» **Exercise directions**
All lines from the one containing "The starting design" down to the one containing "Predicted starting complex, target", both ends included, are to be given again exactly; omit the rest of the listing below.
/---
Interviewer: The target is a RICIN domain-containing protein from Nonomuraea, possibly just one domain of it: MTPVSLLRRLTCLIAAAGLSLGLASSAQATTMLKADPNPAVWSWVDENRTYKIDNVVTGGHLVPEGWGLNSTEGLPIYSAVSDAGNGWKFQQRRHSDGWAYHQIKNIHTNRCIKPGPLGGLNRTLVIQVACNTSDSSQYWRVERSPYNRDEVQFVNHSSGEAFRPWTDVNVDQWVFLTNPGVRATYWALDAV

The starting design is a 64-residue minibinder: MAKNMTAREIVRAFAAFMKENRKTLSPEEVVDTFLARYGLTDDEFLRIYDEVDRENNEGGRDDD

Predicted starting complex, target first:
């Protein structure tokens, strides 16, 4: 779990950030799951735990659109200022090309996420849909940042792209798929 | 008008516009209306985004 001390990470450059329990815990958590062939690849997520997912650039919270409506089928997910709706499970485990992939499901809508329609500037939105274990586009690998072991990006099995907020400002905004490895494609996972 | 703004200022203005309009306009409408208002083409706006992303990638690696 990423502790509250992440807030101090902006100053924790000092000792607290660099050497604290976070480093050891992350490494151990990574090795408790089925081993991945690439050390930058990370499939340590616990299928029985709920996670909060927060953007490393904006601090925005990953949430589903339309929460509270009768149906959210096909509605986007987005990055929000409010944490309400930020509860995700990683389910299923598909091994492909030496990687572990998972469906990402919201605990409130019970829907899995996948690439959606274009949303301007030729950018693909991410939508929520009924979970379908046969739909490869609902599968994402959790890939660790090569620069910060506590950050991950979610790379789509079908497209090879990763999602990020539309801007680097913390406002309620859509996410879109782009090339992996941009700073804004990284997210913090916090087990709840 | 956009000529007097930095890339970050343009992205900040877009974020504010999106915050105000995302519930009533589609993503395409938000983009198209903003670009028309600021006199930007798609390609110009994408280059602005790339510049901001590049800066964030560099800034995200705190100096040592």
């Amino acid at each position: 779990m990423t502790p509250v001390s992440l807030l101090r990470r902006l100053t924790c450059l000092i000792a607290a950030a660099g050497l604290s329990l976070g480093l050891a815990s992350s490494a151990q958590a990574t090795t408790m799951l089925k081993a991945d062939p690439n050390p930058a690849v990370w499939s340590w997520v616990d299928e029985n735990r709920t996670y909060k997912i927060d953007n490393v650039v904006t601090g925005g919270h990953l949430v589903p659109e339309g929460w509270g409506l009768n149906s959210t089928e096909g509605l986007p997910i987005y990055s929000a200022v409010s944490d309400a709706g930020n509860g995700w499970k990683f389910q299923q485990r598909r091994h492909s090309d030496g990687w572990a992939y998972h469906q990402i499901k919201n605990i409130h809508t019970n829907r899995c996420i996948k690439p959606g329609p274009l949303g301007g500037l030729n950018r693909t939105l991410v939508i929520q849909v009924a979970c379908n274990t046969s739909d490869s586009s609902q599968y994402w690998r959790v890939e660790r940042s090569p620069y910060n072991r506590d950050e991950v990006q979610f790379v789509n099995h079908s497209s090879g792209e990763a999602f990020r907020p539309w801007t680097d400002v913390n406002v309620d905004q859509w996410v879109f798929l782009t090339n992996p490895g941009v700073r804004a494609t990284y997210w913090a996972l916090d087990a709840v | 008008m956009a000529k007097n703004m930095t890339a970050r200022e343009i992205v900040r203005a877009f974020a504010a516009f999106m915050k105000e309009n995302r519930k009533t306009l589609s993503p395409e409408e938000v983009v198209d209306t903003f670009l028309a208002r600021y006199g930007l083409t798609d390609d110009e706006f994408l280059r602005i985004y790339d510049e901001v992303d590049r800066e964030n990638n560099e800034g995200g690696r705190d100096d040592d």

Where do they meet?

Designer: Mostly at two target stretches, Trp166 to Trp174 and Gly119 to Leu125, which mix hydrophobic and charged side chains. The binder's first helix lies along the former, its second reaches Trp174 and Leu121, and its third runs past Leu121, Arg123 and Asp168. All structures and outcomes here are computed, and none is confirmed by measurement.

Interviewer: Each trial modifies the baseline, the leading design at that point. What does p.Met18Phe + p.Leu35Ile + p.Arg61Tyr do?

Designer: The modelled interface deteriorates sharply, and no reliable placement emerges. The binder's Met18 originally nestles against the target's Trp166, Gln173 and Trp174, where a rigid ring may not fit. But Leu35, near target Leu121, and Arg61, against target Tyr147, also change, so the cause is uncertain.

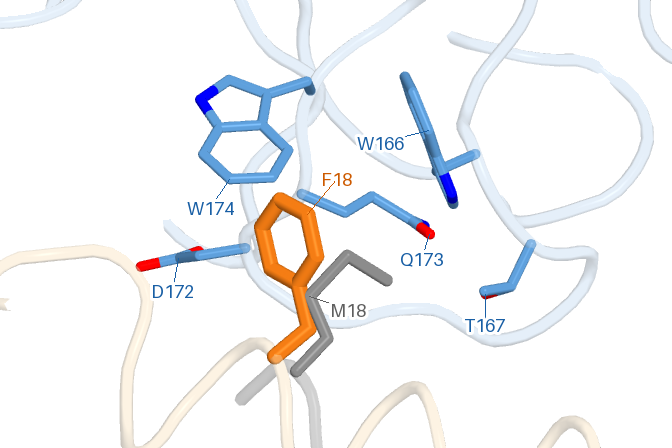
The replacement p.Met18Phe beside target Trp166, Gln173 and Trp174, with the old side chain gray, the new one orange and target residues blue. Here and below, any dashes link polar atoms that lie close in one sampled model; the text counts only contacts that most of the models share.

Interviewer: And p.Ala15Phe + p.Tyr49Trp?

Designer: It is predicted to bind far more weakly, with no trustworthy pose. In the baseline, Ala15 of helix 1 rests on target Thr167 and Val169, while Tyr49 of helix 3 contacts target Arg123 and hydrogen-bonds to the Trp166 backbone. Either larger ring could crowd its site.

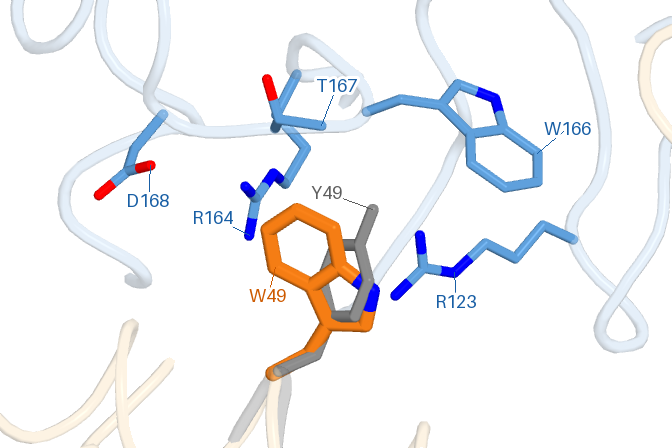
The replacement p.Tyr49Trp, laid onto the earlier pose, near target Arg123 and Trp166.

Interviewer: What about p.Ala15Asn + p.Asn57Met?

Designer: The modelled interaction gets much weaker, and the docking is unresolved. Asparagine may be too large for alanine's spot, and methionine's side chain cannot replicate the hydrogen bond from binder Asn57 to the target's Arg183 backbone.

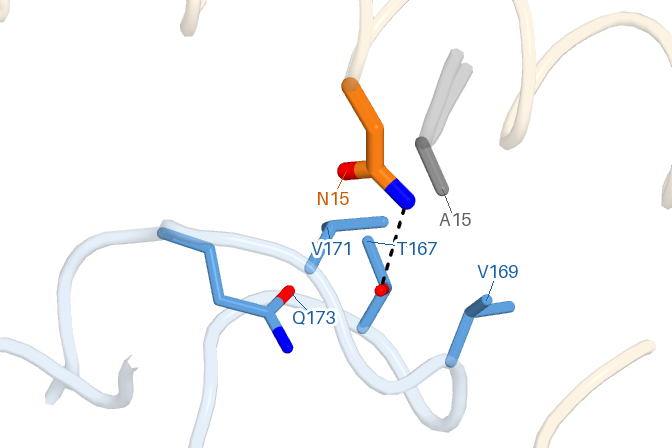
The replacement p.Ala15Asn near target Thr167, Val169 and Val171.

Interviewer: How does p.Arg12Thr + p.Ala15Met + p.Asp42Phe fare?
\---
» **Reply to the exercise**
The starting design is a 64-residue minibinder: MAKNMTAREIVRAFAAFMKENRKTLSPEEVVDTFLARYGLTDDEFLRIYDEVDRENNEGGRDDD

Predicted starting complex, target first:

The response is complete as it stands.